Exercise: Retype exactly the lines that run from the start of the data to the line holding "16, 4: 049994509360599916958003899918000029038998530019", including both, and only those.

----------------

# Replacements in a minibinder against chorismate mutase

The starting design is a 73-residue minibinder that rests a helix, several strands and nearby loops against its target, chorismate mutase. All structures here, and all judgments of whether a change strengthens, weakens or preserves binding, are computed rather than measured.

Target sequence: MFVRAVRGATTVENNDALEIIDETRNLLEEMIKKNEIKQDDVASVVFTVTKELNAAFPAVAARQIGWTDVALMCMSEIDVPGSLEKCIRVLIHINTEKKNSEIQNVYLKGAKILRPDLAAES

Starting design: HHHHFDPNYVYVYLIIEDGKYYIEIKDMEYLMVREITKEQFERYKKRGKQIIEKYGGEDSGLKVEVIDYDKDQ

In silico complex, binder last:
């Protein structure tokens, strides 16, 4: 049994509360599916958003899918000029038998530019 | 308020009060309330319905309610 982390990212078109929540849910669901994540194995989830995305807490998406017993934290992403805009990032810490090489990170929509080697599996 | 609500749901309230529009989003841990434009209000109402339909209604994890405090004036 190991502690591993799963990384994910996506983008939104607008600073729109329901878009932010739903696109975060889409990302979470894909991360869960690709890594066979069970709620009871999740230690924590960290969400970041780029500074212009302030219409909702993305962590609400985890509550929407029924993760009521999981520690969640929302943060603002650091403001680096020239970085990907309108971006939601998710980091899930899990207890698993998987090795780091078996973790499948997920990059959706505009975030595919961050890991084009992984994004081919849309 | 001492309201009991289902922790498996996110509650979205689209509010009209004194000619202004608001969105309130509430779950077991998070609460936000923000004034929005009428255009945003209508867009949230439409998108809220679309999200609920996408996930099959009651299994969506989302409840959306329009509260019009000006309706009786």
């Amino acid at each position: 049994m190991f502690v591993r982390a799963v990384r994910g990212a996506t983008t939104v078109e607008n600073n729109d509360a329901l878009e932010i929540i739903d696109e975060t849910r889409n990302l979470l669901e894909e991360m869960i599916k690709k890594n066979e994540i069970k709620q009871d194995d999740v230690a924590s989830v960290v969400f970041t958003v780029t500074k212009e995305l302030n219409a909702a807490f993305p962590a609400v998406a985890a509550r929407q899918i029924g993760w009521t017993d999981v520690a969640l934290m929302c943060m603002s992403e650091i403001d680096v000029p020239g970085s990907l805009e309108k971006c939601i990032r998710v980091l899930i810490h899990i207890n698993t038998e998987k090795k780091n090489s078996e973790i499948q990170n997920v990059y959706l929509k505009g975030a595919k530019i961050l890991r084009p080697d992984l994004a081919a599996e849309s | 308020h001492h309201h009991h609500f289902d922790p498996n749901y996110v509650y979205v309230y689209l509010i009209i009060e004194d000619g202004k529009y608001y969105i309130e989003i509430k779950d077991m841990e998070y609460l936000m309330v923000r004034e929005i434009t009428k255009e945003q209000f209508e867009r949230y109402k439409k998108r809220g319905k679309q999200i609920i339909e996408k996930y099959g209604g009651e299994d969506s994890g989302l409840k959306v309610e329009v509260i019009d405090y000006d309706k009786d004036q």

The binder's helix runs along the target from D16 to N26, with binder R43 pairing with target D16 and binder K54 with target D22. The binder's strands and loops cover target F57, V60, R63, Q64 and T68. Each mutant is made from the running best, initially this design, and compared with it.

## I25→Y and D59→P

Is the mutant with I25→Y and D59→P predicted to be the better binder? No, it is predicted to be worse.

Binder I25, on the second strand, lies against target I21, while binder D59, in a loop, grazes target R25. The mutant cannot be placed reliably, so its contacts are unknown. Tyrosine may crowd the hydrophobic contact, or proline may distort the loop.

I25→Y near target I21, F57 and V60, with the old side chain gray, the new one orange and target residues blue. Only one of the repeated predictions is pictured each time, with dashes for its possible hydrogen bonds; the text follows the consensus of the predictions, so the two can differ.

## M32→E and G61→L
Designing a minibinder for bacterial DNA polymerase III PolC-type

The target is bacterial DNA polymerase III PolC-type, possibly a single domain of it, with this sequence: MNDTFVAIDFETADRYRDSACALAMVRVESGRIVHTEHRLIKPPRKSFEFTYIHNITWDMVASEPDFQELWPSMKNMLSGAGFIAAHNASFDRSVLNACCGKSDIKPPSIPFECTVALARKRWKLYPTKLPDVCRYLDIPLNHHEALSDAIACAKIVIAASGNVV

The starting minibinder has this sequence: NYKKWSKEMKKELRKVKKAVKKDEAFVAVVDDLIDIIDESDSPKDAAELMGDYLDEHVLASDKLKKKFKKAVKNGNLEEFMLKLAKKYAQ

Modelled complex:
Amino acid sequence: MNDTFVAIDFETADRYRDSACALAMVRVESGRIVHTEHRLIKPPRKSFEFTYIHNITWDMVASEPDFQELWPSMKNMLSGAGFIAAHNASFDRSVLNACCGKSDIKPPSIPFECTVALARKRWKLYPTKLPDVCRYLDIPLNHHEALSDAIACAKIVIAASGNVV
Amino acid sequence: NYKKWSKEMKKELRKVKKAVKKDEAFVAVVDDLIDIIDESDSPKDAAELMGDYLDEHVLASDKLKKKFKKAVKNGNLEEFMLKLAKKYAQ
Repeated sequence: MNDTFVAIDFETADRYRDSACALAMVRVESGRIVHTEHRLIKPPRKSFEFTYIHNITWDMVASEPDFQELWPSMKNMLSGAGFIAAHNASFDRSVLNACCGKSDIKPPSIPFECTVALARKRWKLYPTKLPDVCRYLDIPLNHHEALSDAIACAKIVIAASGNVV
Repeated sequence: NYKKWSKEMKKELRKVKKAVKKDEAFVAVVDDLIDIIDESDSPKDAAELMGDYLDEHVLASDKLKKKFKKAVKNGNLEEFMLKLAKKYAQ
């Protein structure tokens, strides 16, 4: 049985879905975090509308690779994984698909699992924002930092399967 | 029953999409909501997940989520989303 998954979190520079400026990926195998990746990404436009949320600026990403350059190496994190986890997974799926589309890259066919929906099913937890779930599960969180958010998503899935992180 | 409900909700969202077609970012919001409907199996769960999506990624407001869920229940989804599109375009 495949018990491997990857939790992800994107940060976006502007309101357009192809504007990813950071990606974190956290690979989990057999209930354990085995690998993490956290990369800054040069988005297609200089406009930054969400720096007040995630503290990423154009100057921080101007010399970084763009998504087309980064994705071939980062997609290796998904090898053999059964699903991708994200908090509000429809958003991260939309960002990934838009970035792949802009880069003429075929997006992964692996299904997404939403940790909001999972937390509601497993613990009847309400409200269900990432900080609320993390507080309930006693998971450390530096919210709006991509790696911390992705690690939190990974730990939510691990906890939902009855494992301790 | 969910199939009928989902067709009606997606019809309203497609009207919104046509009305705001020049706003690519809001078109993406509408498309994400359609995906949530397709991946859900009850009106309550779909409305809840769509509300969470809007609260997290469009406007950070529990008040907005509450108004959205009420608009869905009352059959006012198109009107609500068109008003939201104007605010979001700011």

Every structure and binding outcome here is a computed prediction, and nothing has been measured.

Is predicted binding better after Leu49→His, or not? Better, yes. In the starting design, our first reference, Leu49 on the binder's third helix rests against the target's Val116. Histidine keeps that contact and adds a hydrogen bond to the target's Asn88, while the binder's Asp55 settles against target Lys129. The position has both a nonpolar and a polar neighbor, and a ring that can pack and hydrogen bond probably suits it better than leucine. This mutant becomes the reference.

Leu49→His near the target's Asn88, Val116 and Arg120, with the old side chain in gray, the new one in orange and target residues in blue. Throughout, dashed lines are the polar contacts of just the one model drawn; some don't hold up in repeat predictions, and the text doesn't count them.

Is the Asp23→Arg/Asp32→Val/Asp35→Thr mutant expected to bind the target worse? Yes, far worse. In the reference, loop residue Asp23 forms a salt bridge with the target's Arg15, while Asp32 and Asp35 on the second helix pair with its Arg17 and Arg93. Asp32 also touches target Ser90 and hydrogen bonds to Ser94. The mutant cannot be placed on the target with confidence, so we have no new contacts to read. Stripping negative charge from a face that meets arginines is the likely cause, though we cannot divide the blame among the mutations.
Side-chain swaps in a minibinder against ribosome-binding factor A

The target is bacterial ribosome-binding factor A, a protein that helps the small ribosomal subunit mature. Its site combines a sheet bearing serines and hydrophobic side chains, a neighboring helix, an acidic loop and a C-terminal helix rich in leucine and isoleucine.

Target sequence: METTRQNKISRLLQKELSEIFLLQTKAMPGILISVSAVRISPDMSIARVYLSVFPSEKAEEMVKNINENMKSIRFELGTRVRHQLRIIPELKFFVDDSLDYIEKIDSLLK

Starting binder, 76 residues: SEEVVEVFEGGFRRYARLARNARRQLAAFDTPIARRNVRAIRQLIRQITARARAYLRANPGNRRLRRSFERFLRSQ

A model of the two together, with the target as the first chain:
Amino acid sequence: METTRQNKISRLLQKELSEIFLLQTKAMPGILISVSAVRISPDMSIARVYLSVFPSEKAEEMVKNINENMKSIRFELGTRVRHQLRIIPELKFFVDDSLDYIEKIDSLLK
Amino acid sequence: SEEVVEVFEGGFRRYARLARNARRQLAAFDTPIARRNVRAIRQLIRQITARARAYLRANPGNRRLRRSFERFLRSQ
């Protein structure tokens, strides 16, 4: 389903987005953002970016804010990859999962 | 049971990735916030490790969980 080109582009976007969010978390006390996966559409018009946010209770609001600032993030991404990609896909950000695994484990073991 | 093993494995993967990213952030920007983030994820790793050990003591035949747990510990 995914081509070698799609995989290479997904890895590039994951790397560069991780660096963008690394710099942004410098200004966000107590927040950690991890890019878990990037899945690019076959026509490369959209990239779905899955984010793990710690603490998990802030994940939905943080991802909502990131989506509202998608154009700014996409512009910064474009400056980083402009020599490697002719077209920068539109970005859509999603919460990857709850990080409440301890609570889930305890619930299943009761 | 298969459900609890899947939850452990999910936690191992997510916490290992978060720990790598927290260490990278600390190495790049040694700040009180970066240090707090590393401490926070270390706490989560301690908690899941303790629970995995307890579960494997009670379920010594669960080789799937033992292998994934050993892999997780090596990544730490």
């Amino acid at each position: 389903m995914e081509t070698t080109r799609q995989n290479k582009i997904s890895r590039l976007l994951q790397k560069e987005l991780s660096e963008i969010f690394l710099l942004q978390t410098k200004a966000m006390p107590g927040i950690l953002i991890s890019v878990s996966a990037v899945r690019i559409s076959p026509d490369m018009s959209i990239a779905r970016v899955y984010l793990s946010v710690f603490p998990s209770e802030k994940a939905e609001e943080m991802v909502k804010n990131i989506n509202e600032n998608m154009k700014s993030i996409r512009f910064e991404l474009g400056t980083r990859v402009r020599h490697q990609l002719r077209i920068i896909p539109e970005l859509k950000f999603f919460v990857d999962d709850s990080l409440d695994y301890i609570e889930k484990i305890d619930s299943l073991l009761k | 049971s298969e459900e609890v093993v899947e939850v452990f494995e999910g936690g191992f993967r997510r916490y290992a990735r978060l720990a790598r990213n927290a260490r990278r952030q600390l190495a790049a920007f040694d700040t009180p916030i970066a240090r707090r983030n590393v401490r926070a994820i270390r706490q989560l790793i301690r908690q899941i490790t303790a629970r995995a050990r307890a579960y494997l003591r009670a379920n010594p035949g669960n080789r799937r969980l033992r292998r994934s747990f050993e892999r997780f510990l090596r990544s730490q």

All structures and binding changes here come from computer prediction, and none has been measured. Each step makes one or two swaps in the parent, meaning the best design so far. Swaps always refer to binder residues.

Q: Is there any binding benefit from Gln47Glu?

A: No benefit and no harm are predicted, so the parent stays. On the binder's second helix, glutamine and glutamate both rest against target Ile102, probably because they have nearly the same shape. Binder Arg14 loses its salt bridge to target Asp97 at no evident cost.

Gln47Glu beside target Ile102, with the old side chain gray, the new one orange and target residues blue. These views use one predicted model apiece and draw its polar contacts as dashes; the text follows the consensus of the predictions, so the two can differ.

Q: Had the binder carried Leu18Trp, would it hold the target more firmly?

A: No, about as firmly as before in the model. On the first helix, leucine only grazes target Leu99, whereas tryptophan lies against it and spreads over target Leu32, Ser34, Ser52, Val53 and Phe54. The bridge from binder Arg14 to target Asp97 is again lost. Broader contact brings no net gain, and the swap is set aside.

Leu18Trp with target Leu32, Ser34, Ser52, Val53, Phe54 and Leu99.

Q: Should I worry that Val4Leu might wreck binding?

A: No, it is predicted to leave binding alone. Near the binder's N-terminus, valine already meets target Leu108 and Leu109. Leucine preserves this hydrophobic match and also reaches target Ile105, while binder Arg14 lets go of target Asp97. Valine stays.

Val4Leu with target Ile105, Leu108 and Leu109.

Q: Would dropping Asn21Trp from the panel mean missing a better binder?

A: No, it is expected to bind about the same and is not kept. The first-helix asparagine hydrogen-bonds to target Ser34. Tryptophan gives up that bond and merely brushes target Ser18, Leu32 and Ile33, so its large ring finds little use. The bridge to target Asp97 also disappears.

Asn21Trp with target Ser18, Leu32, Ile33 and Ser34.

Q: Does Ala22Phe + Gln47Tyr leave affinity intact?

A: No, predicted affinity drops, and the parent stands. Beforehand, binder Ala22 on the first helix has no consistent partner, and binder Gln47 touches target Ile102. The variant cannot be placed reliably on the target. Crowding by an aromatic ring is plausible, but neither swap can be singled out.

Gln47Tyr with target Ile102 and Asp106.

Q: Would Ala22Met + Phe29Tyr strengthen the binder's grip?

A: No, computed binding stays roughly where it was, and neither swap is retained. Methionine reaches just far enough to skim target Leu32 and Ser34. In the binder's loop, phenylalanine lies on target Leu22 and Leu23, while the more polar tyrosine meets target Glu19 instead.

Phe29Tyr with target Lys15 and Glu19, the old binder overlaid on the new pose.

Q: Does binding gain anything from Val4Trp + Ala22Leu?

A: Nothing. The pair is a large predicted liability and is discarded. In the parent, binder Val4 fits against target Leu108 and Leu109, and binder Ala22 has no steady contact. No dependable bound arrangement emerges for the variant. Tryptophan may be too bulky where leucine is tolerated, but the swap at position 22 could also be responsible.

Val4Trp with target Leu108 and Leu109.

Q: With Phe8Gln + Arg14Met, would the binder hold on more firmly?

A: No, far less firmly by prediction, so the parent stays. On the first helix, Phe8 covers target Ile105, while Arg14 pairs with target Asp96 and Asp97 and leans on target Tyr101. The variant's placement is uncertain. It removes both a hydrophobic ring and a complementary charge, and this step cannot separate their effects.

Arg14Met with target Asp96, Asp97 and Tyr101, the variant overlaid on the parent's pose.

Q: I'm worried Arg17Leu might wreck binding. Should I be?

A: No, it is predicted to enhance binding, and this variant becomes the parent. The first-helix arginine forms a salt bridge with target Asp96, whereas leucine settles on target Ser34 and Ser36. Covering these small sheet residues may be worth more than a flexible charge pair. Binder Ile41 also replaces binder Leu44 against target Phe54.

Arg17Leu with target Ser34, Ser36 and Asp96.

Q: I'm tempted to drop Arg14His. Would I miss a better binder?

----------------

Response to the task:
# Replacements in a minibinder against chorismate mutase

The starting design is a 73-residue minibinder that rests a helix, several strands and nearby loops against its target, chorismate mutase. All structures here, and all judgments of whether a change strengthens, weakens or preserves binding, are computed rather than measured.

Target sequence: MFVRAVRGATTVENNDALEIIDETRNLLEEMIKKNEIKQDDVASVVFTVTKELNAAFPAVAARQIGWTDVALMCMSEIDVPGSLEKCIRVLIHINTEKKNSEIQNVYLKGAKILRPDLAAES

Starting design: HHHHFDPNYVYVYLIIEDGKYYIEIKDMEYLMVREITKEQFERYKKRGKQIIEKYGGEDSGLKVEVIDYDKDQ

In silico complex, binder last:
């Protein structure tokens, strides 16, 4: 049994509360599916958003899918000029038998530019 | 308020009060309330319905309610 982390990212078109929540849910669901994540194995989830995305807490998406017993934290992403805009990032810490090489990170929509080697599996 | 609500749901309230529009989003841990434009209000109402339909209604994890405090004036 190991502690591993799963990384994910996506983008939104607008600073729109329901878009932010739903696109975060889409990302979470894909991360869960690709890594066979069970709620009871999740230690924590960290969400970041780029500074212009302030219409909702993305962590609400985890509550929407029924993760009521999981520690969640929302943060603002650091403001680096020239970085990907309108971006939601998710980091899930899990207890698993998987090795780091078996973790499948997920990059959706505009975030595919961050890991084009992984994004081919849309 | 001492309201009991289902922790498996996110509650979205689209509010009209004194000619202004608001969105309130509430779950077991998070609460936000923000004034929005009428255009945003209508867009949230439409998108809220679309999200609920996408996930099959009651299994969506989302409840959306329009509260019009000006309706009786």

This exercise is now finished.